# About this task:
Scan the material below for the string "from", and copy every line where it shows up.

##### Supplied material #####

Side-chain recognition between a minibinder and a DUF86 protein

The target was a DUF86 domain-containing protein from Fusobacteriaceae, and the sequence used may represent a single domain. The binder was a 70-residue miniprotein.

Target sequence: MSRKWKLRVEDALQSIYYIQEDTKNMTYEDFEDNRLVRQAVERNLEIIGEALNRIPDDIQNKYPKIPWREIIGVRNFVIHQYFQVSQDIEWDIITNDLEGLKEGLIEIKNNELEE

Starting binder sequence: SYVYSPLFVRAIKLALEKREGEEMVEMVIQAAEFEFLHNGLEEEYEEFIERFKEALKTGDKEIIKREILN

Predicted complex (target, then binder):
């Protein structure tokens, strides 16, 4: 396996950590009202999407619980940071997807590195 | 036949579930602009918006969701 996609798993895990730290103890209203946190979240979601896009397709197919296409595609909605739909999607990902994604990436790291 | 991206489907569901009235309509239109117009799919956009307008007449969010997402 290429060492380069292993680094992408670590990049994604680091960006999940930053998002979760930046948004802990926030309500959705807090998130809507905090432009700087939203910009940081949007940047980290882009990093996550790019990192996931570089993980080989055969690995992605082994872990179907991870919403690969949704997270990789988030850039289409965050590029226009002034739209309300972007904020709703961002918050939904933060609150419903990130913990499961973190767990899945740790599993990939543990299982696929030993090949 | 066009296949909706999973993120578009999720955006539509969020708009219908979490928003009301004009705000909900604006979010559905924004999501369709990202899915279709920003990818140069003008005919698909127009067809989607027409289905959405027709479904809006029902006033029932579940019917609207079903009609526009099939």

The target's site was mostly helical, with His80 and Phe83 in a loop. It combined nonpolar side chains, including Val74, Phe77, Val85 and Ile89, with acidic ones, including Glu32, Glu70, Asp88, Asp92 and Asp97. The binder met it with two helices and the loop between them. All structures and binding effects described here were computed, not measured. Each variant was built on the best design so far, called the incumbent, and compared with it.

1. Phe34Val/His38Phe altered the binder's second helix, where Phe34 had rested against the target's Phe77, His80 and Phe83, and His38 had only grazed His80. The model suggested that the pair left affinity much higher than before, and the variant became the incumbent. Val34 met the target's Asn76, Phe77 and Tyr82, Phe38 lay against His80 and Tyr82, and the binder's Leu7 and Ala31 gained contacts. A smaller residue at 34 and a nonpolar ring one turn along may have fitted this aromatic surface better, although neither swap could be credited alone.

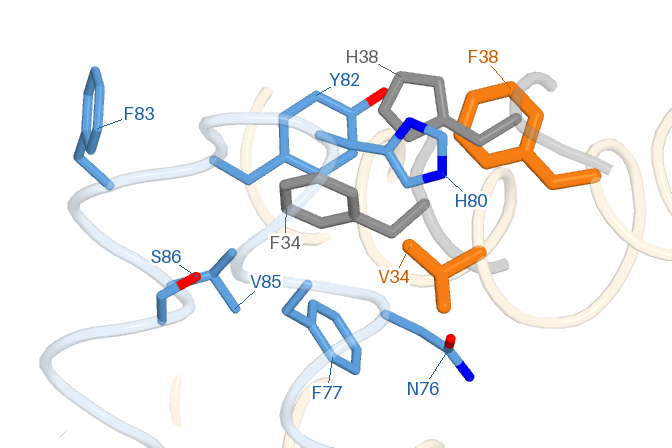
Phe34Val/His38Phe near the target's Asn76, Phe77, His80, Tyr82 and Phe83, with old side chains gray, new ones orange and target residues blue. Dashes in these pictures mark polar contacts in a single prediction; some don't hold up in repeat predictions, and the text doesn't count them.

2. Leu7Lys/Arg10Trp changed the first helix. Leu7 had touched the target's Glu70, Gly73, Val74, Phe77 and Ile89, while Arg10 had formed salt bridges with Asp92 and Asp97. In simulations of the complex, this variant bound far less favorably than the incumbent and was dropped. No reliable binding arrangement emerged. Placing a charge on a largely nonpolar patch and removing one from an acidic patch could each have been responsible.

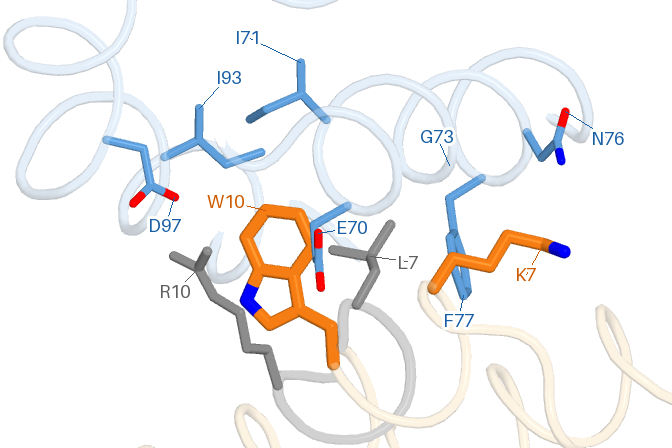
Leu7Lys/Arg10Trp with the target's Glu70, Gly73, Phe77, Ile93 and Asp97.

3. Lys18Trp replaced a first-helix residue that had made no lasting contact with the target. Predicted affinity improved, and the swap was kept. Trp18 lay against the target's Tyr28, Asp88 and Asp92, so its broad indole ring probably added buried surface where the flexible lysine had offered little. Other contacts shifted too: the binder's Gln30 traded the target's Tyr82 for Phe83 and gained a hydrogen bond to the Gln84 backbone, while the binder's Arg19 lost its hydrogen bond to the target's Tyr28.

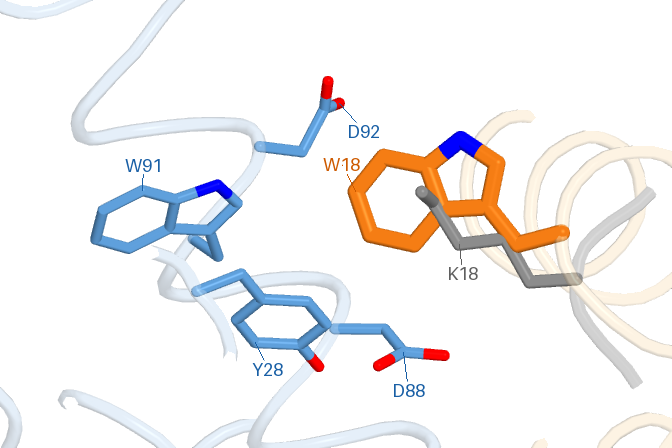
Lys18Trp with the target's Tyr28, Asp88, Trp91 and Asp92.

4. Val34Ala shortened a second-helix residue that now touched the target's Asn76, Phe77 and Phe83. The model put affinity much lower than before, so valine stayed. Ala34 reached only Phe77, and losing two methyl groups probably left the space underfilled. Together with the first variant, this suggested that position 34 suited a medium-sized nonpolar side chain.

#####

# Task result:
The target was a DUF86 domain-containing protein from Fusobacteriaceae, and the sequence used may represent a single domain. The binder was a 70-residue miniprotein.
2. Leu7Lys/Arg10Trp changed the first helix. Leu7 had touched the target's Glu70, Gly73, Val74, Phe77 and Ile89, while Arg10 had formed salt bridges with Asp92 and Asp97. In simulations of the complex, this variant bound far less favorably than the incumbent and was dropped. No reliable binding arrangement emerged. Placing a charge on a largely nonpolar patch and removing one from an acidic patch could each have been responsible.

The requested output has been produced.